(Data records)
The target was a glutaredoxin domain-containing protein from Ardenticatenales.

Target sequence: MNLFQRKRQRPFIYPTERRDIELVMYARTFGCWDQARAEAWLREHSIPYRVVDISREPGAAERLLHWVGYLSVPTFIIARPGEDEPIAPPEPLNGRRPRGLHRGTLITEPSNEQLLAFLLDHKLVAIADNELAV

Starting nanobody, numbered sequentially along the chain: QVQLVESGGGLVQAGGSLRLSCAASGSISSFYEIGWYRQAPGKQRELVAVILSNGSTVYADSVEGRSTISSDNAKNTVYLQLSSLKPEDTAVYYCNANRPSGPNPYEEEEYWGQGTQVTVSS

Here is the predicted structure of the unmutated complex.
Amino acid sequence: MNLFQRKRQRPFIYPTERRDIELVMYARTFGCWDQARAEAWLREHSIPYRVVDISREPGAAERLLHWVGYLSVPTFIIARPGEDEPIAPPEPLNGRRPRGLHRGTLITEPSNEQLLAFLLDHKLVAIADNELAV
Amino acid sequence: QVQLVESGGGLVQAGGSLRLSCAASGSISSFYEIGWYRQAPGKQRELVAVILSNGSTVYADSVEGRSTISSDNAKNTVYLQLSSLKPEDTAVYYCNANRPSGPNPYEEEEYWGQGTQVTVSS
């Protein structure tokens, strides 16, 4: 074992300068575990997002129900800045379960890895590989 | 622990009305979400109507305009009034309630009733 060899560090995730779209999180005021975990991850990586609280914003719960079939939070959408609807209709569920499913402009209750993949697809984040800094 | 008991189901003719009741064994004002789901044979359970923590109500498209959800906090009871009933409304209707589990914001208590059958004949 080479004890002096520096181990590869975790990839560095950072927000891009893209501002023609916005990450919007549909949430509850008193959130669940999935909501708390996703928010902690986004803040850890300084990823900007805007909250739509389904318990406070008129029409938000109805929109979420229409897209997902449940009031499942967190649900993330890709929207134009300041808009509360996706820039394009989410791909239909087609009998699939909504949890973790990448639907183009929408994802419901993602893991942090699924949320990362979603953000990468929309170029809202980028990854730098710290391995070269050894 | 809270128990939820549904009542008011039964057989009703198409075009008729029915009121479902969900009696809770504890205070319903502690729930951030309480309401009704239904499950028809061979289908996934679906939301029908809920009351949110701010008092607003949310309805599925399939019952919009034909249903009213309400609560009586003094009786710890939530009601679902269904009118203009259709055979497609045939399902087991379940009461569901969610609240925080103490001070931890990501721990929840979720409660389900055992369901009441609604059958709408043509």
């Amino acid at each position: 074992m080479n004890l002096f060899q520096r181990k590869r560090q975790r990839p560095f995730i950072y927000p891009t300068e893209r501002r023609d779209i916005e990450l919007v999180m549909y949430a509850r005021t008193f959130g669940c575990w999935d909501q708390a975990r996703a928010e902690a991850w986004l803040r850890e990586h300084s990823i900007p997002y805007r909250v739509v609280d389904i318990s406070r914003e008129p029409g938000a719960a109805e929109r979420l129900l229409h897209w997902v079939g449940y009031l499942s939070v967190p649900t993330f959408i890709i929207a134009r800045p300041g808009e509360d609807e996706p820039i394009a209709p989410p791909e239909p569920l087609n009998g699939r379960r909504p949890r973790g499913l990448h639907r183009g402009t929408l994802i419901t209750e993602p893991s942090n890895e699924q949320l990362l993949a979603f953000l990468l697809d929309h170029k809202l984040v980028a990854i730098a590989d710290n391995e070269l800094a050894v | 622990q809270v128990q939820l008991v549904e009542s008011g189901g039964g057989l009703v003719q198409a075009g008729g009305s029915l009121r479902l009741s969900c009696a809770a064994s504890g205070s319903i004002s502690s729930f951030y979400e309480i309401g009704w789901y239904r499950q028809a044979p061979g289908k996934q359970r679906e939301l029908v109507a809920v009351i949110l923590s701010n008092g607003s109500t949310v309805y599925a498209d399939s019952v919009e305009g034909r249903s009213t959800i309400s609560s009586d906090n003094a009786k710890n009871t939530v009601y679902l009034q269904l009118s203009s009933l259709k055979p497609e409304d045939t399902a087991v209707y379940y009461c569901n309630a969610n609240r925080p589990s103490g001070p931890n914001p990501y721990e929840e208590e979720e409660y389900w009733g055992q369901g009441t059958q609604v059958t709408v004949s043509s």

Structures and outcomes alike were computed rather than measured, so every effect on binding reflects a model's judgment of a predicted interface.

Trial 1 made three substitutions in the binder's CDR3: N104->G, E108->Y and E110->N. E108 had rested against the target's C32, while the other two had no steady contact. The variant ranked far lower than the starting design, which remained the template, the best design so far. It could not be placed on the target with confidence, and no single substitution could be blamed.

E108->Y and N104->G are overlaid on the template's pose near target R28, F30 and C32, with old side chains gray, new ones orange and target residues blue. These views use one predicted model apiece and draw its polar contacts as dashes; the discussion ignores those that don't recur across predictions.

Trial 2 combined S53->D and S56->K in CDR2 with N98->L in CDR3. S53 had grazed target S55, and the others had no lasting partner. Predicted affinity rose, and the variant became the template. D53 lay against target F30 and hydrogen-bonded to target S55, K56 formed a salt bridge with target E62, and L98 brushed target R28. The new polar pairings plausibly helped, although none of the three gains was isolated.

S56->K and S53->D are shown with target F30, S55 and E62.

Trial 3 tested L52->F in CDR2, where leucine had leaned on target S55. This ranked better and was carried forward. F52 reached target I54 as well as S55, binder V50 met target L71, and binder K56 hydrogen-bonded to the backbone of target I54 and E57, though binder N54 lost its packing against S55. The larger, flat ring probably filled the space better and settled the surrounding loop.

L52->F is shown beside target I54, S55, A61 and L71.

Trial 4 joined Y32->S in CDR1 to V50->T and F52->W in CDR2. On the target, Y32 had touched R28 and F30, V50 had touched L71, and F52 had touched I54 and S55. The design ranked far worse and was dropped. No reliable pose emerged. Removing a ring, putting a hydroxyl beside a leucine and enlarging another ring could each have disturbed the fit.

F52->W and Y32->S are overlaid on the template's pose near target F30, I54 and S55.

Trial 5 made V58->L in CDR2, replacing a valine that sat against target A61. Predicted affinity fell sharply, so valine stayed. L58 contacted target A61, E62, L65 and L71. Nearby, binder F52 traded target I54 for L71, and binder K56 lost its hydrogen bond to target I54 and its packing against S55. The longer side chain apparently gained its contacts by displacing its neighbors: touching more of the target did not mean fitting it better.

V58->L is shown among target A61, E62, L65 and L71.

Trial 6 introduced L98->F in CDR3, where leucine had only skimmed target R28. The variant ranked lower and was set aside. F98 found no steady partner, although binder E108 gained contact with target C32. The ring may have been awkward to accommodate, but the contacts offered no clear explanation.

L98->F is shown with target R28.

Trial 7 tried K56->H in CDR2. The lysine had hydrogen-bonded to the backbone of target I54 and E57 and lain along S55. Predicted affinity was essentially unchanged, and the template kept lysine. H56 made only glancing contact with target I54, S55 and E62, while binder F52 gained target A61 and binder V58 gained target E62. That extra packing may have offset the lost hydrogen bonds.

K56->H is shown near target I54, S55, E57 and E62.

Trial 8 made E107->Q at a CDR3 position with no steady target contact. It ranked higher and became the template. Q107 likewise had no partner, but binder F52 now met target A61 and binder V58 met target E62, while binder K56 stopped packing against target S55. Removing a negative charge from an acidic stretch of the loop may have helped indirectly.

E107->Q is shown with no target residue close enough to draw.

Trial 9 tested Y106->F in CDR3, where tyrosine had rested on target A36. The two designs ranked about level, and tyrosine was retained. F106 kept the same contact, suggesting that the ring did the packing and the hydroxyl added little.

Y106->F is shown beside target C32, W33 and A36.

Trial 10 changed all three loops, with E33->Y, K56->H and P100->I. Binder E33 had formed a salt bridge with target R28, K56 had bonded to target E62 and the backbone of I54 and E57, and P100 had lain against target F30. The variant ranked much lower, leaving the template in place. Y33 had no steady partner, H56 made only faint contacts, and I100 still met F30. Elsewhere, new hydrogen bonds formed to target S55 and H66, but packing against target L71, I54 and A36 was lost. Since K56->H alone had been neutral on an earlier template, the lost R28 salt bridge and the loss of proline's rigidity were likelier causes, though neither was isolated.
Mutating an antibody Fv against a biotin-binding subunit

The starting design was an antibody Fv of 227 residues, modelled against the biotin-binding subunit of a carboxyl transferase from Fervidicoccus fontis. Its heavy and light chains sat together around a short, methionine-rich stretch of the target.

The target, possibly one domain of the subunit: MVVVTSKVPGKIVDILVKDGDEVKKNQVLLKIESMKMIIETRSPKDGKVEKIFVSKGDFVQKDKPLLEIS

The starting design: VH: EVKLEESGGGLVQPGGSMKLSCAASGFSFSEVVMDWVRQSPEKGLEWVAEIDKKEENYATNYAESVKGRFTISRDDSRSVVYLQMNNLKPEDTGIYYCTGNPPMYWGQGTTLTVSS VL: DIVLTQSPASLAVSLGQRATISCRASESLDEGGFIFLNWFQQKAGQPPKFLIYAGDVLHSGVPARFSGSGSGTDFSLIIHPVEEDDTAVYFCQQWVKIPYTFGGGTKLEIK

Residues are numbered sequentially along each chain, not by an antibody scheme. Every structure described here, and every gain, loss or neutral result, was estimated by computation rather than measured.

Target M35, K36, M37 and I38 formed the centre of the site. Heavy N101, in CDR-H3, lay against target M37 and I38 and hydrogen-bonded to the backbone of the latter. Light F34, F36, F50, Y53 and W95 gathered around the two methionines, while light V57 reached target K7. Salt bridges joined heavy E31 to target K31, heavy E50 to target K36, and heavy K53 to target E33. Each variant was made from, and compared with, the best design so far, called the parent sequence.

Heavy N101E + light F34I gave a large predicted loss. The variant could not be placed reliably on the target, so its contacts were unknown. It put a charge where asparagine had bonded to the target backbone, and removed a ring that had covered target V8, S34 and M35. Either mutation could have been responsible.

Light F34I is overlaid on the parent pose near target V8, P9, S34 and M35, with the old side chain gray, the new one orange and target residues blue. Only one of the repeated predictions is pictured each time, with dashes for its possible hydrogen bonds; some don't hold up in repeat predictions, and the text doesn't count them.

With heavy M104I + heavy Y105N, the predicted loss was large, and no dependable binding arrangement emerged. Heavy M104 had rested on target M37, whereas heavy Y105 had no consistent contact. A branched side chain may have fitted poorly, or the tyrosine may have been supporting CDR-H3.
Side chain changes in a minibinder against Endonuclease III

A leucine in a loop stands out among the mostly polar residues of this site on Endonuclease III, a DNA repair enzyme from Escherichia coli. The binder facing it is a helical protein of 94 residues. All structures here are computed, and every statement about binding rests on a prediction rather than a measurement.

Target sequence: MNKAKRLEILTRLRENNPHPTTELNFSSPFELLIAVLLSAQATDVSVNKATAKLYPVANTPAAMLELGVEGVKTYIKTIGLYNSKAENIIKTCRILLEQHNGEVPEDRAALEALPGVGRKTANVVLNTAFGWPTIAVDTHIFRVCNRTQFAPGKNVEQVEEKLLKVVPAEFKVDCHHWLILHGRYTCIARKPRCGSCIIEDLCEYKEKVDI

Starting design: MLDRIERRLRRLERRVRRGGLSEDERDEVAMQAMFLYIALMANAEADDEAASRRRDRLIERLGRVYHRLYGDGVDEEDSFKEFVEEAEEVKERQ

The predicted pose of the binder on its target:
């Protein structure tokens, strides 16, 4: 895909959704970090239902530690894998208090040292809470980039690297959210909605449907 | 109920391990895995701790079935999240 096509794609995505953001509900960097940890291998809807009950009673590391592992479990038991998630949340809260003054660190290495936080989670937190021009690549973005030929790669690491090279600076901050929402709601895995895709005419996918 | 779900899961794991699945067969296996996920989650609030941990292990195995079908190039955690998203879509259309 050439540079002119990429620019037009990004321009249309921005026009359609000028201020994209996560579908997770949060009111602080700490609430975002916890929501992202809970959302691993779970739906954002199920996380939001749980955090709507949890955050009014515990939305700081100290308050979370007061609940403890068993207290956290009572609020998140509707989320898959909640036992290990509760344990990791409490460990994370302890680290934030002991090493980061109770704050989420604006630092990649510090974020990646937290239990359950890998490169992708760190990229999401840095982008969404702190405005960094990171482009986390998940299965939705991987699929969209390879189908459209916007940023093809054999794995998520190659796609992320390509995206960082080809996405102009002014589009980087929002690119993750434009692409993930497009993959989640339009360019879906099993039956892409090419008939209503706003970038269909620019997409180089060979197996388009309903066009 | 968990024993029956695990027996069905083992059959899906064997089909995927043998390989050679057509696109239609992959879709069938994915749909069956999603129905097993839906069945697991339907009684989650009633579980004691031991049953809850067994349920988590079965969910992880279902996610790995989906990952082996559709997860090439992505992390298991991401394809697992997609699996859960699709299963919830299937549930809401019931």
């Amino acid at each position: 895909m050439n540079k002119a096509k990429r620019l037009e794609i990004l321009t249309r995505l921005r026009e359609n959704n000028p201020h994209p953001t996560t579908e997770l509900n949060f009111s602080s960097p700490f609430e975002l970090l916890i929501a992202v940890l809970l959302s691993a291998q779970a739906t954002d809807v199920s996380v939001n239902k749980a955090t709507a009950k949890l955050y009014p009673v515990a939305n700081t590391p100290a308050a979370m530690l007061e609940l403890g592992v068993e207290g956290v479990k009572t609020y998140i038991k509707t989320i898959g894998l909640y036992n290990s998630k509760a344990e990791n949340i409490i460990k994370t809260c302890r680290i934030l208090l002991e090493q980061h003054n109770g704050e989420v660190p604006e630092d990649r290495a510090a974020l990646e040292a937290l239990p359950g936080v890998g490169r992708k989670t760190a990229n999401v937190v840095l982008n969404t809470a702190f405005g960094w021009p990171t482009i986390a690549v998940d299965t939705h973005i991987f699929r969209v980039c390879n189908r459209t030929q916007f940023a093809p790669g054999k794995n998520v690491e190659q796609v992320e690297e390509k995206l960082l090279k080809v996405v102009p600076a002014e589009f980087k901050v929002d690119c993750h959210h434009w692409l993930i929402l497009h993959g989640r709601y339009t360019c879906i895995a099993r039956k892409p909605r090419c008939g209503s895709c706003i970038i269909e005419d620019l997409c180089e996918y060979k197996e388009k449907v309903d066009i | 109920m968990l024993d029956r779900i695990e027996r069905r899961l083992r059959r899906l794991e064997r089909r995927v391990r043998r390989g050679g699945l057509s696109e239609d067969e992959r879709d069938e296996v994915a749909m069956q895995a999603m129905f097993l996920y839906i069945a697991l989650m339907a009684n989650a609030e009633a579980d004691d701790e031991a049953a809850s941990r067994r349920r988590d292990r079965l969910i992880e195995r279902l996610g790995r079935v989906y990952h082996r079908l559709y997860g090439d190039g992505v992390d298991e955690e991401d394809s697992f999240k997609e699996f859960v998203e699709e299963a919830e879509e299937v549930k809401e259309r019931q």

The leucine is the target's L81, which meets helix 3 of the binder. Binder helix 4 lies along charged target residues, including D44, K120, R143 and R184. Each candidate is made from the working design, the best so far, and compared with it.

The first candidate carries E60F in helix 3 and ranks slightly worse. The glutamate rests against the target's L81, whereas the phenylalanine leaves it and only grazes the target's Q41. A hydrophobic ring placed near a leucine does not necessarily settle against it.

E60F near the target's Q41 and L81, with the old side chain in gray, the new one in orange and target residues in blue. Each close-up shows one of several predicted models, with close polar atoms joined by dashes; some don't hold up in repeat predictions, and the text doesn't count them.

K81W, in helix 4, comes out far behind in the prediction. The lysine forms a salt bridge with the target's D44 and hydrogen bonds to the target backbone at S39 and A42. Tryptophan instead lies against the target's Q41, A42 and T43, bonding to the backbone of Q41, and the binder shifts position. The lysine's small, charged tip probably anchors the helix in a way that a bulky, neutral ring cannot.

| TASK TO COMPLETE |
Please give back, exactly as it stands above, the stretch from the line with "K56->H is shown" through the line with "E107->Q is shown", and no line outside it.

| RESULT OF THIS EXERCISE |
K56->H is shown near target I54, S55, E57 and E62.

Trial 8 made E107->Q at a CDR3 position with no steady target contact. It ranked higher and became the template. Q107 likewise had no partner, but binder F52 now met target A61 and binder V58 met target E62, while binder K56 stopped packing against target S55. Removing a negative charge from an acidic stretch of the loop may have helped indirectly.

E107->Q is shown with no target residue close enough to draw.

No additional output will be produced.